Entretanto, a cena da tribuna onde Bolsonaro discursou sendo higienizada às pressas poderia ser lida também como metáfora da periculosidade política que o negacionista de extrema direita representa no país considerado o maior defensor da democracia e das liberdades. É como se aquele ritual de desinfetar o lugar onde o presidente brasileiro discursou fosse visto como um exorcismo contra os demônios da discórdia, da mentira, do ódio, do gosto pelas ditaduras, do culto às armas e à morte.
A higienização do lugar onde Bolsonaro discursou entrará para a história e deveria agora ser uma lição para os poucos brasileiros que continuam a apoiá-lo. Às vezes, há pequenos gestos que podem passar despercebidos, mas que acabam fazendo história.
A cena de desinfetar a tribuna do presidente brasileiro foi mais que uma simples cena de limpeza. Deem vocês o nome que preferirem.
Uma coisa é certa: quem suceder Bolsonaro no Planalto, algo que a grande maioria dos brasileiros deseja, como indicam todas as pesquisas, deverá antes de mais nada desinfetar aquele lugar junto com o cercadinho onde o capitão vomita a cada manhã aos seus seguidores mais fiéis os demônios que lhe fazem lançar anátemas, ameaças e mentiras. “É que ele é assim mesmo”, alegam aqueles que o seguem de perto. É verdade, mas também são assim mesmo os desequilibrados psíquicos, os incapazes de juntar duas frases com sentido, os que falam o que lhes vem à cabeça sem esses filtros dos quais todos necessitamos, como explica a psicanálise. O que ocorre é que personalidades dessa tipologia deveriam ser incapacitadas para presidir e governar uma nação.
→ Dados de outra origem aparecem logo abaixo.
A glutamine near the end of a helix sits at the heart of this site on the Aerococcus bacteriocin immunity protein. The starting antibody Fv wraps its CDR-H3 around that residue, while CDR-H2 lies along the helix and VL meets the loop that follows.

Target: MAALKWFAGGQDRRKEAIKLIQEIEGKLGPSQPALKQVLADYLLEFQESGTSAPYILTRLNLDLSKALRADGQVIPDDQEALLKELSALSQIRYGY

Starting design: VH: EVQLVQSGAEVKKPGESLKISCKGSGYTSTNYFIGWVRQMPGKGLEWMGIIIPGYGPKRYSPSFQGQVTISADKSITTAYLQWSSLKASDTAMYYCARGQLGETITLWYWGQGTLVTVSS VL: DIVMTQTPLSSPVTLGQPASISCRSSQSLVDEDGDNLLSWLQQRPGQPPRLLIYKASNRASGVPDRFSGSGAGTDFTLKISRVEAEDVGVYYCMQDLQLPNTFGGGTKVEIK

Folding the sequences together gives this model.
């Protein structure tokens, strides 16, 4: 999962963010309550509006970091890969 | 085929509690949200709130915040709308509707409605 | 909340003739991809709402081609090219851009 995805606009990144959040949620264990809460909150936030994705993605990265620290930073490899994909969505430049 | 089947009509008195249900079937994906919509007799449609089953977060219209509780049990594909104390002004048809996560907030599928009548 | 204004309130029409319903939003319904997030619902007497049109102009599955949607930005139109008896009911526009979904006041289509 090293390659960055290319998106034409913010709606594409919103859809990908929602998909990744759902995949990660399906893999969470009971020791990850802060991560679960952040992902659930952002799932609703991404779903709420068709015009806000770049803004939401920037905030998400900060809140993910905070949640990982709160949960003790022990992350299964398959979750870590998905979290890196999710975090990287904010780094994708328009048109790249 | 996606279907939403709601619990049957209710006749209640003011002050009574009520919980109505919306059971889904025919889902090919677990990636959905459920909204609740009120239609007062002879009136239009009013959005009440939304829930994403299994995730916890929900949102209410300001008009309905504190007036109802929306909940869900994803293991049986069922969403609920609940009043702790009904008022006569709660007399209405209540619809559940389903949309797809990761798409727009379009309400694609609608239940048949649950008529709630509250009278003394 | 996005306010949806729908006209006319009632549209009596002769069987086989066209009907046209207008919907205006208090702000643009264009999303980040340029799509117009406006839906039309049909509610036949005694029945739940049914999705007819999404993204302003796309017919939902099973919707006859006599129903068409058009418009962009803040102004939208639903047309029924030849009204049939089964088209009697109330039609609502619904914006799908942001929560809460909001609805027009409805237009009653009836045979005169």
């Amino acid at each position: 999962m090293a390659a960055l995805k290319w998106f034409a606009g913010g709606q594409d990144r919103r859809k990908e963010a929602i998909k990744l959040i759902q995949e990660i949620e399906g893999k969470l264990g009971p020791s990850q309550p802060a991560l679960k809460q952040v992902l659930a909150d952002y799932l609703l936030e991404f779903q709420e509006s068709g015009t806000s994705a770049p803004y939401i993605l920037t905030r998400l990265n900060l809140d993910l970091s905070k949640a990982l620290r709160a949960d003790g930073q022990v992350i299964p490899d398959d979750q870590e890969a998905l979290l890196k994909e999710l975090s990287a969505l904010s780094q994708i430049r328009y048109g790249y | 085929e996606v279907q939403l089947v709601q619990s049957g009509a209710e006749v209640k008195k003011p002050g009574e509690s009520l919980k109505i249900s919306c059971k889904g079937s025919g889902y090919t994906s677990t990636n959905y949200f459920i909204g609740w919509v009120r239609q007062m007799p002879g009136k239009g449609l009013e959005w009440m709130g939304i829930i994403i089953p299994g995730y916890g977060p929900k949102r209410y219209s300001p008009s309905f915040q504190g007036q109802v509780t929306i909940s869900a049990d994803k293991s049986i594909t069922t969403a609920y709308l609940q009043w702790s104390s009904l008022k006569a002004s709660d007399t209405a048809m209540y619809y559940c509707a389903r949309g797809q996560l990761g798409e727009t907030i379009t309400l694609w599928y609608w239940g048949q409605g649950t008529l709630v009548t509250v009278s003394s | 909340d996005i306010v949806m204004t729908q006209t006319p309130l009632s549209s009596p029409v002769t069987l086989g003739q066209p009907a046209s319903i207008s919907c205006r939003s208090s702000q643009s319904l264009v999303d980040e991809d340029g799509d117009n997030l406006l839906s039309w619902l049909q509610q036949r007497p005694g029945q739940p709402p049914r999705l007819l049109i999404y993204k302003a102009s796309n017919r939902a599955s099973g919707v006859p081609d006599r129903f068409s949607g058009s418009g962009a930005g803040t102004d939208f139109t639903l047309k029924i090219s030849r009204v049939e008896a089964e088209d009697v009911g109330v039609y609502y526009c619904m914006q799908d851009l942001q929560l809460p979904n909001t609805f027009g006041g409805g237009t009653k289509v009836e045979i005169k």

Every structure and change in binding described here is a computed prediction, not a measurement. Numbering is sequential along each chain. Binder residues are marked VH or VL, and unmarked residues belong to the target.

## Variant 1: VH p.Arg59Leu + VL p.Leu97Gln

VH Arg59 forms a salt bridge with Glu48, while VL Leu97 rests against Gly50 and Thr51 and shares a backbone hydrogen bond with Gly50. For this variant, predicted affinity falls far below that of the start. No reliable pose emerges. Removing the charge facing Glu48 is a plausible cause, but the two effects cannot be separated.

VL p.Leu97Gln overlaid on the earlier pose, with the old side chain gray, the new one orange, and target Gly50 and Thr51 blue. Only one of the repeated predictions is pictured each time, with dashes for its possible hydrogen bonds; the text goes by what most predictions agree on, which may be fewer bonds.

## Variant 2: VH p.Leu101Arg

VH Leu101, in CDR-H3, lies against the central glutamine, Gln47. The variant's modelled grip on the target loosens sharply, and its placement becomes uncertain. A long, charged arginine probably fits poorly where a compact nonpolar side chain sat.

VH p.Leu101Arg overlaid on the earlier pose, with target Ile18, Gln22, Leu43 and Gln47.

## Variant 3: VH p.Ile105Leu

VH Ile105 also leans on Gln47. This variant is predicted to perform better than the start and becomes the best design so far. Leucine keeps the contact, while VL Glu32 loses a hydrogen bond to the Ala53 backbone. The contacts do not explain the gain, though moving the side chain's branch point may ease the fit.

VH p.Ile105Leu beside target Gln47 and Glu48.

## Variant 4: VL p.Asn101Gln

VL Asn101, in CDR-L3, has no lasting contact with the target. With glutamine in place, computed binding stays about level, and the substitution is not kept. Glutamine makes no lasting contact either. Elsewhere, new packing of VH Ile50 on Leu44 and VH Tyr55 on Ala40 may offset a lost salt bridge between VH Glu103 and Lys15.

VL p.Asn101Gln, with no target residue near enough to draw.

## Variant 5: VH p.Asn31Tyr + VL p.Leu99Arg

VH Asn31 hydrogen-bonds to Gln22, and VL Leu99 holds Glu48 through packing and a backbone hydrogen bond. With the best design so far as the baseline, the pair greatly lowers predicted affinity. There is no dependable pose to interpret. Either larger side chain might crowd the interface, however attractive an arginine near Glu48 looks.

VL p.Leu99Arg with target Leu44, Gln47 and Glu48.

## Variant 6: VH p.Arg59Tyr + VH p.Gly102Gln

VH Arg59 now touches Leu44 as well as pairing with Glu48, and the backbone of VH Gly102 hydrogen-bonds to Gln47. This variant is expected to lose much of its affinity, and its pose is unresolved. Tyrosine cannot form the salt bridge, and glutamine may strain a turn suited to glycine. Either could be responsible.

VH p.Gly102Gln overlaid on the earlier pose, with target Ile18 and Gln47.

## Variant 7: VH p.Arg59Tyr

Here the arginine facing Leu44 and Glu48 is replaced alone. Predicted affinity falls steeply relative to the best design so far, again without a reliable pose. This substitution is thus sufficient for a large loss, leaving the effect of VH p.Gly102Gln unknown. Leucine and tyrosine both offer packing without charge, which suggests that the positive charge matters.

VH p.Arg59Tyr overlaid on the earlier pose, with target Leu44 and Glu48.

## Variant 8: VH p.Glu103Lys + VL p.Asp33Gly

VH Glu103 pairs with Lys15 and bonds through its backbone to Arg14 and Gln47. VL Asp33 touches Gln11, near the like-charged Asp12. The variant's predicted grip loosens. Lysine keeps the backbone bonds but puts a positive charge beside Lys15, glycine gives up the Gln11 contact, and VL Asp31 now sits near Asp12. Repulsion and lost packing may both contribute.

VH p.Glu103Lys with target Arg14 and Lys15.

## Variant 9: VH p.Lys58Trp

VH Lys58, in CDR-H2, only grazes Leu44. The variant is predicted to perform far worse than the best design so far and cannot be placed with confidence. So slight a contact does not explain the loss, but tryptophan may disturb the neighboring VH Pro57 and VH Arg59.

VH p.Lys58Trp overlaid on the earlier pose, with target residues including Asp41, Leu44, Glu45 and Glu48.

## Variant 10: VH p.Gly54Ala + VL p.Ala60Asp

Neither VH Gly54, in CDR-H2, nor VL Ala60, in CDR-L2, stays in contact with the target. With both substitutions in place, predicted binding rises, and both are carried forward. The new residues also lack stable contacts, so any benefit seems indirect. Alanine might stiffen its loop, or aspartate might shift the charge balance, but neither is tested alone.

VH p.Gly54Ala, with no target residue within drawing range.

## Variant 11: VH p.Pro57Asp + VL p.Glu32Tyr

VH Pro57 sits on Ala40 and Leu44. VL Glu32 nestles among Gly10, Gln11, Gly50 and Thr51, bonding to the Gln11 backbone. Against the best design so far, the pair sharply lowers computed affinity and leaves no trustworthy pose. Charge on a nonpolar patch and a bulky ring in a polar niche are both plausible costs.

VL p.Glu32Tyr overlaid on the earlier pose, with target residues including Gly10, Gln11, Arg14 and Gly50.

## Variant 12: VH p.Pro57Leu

Esses políticos que sonham com o poder absoluto são como vulcões sempre em perigo de erupção, que provocam desastres e morte. Quem vier a substituir o capitão na presidência deverá se apressar em desinfetar com essa mesma urgência um pedaço da história deste país que está sendo impedindo de sonhar com dias melhores sem o medo de ser devorado pelo vírus de uma política que preocupa o mundo e gera medo e pobreza nesses milhões de pessoas para quem já ficaram muito distantes os tempos em que se acreditava que Deus era brasileiro. Talvez nunca tenha sido, pois a história do país ainda arrasta muitas injustiças, violências e segregação social, mas o perigo de hoje é que esse “Deus acima de tudo”, lema do presidente, tenha se metamorfoseado em um demônio da discórdia e da ruptura existencial.
Não sou dos que minimizam a periculosidade dos medíocres na política que acreditam ser deuses encarnados e acabam agindo como os novos demônios da discórdia. A História está cheia de ditadores que eram insignificantes quando entraram no poder e acabaram arrastando seus países para o inferno. Nada pior, de fato, que um despreparado que acredite ser enviado pelos deuses, enquanto aparece mais como a encarnação dos novos demônios do fascismo e da intolerância que hoje parecem ressuscitar no mundo e dos quais eles gostariam que o Brasil fosse seu epicentro político.
É possível que os demônios de hoje em dia gostem de gritar e mentir, mas o que continua sendo verdade é que os deuses preferem o silêncio, a reflexão, os valores que enaltecem, a compaixão que cura, e não o gosto pela violência, a discórdia, a mentira e a morte.
Alguém será capaz de higienizar a política brasileira para impedir que o vírus da intolerância e do fascismo continuem a contaminá-la, deixando rastros da dor e da desesperança engendradas por quem governa o país?